Check each line of the data for "with", and copy the ones that have it.

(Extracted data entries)
◇ ◇ ◇
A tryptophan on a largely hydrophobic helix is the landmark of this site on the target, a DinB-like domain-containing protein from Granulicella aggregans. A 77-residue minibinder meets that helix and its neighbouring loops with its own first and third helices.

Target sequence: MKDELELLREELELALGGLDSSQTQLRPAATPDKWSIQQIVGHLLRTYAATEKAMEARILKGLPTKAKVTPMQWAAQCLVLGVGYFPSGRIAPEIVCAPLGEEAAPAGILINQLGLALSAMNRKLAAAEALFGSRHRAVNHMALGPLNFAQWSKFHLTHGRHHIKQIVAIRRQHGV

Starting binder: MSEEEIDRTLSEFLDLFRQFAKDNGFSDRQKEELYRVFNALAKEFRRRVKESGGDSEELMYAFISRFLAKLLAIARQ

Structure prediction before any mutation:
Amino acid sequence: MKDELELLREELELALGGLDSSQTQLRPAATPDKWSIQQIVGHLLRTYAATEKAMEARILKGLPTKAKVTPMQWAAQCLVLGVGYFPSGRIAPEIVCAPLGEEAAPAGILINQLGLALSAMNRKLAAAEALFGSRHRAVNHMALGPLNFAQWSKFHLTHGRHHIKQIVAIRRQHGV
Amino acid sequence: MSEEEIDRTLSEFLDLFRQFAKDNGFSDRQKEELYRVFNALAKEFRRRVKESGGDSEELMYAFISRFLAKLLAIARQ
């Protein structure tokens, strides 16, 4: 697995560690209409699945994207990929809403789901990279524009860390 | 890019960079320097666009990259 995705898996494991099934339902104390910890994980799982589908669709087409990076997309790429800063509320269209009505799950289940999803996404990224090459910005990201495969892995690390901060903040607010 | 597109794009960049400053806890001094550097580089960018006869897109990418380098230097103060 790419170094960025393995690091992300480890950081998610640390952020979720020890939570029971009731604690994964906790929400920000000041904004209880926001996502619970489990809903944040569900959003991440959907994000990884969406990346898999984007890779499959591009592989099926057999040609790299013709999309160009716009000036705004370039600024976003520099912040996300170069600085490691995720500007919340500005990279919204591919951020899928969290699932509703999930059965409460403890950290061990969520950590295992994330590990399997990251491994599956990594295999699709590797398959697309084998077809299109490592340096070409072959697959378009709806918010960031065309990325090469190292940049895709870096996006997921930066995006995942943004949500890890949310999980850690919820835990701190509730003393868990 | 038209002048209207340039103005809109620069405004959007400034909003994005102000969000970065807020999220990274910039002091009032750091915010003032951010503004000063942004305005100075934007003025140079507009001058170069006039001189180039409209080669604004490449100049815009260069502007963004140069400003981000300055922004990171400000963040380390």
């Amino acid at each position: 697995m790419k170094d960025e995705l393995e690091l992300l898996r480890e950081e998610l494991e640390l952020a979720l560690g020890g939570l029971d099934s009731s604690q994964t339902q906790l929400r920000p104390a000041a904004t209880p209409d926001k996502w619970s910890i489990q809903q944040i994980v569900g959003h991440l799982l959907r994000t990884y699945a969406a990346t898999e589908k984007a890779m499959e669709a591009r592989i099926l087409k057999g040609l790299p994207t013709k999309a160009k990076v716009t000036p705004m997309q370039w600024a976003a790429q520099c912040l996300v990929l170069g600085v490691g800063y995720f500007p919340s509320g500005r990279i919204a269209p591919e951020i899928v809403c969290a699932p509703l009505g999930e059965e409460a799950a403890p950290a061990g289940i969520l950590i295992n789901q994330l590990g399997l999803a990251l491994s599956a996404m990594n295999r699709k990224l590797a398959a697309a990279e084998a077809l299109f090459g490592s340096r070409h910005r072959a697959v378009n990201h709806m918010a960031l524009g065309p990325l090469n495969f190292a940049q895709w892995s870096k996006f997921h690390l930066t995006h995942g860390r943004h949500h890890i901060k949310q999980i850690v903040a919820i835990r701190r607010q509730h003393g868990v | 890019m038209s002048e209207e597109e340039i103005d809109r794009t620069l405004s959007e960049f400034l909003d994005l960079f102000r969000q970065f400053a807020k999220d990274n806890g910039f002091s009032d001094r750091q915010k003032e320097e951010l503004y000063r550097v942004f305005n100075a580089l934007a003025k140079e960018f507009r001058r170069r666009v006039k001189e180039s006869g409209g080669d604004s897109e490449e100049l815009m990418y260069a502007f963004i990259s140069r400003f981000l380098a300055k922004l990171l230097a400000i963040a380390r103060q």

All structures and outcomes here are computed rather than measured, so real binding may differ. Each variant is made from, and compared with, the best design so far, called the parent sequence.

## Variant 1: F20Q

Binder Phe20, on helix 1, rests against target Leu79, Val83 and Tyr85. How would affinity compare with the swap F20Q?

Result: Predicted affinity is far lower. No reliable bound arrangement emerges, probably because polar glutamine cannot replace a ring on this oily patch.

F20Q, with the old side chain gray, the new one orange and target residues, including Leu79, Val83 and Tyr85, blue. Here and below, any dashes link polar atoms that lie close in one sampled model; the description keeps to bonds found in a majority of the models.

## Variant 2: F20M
◇ ◇ ◇
Task solution:
A tryptophan on a largely hydrophobic helix is the landmark of this site on the target, a DinB-like domain-containing protein from Granulicella aggregans. A 77-residue minibinder meets that helix and its neighbouring loops with its own first and third helices.
All structures and outcomes here are computed rather than measured, so real binding may differ. Each variant is made from, and compared with, the best design so far, called the parent sequence.
Binder Phe20, on helix 1, rests against target Leu79, Val83 and Tyr85. How would affinity compare with the swap F20Q?
F20Q, with the old side chain gray, the new one orange and target residues, including Leu79, Val83 and Tyr85, blue. Here and below, any dashes link polar atoms that lie close in one sampled model; the description keeps to bonds found in a majority of the models.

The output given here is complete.